> [INSTRUCTIONS FOR THE TASK]:
Your answer should be only the lines below from the one with "With E29->D and" to the one with "## Variant 3", repeated exactly, ends included.
Segment Start: LISTED ENTRIES
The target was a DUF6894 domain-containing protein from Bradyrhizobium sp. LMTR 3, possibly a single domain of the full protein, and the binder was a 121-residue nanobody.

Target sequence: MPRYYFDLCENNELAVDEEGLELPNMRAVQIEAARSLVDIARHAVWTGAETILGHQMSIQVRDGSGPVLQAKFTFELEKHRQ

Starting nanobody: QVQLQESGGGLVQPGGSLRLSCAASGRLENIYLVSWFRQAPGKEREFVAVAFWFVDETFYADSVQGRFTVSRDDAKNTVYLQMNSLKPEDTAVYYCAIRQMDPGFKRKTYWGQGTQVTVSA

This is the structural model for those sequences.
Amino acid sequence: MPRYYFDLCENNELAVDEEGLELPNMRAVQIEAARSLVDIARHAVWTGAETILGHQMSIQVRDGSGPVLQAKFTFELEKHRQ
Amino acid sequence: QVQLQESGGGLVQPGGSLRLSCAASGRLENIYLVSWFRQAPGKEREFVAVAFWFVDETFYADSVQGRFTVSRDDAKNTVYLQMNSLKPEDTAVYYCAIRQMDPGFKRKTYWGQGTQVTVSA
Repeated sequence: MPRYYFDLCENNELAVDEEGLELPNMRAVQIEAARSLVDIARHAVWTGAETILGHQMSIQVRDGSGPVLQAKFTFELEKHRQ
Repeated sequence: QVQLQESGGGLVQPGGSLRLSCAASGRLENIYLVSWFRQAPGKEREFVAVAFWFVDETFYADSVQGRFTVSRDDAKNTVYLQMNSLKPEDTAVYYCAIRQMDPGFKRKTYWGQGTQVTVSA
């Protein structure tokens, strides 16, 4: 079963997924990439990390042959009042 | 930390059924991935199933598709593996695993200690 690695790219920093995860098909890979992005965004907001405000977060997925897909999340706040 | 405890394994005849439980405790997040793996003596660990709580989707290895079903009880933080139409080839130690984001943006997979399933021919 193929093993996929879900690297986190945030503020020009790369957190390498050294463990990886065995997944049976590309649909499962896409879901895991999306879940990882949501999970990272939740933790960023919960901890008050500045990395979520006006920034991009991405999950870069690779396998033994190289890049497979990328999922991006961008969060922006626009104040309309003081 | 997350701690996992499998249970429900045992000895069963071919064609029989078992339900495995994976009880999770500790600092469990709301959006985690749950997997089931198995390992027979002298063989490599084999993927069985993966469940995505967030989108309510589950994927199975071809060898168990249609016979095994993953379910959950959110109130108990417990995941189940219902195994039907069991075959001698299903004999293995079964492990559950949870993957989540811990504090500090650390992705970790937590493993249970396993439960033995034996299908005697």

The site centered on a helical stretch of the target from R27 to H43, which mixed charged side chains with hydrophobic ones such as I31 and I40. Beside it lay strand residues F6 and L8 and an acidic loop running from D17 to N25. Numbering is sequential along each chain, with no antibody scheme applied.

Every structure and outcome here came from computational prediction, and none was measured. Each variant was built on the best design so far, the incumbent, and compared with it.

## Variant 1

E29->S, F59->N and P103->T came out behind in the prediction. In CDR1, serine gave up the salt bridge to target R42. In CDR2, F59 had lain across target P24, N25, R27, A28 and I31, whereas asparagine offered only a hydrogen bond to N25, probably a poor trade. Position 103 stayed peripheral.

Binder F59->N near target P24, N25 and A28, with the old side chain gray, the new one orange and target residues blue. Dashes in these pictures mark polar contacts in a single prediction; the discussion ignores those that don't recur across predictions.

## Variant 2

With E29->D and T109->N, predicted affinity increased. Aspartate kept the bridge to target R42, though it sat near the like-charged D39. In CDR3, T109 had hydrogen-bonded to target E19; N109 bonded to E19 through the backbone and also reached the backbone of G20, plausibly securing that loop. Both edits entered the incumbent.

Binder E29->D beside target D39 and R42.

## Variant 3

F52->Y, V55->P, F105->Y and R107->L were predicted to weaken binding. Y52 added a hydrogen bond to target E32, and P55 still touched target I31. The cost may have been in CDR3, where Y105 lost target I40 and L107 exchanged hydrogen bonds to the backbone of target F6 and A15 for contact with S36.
Segment End: LISTED ENTRIES
> [RESPONSE]:
With E29->D and T109->N, predicted affinity increased. Aspartate kept the bridge to target R42, though it sat near the like-charged D39. In CDR3, T109 had hydrogen-bonded to target E19; N109 bonded to E19 through the backbone and also reached the backbone of G20, plausibly securing that loop. Both edits entered the incumbent.

Binder E29->D beside target D39 and R42.

## Variant 3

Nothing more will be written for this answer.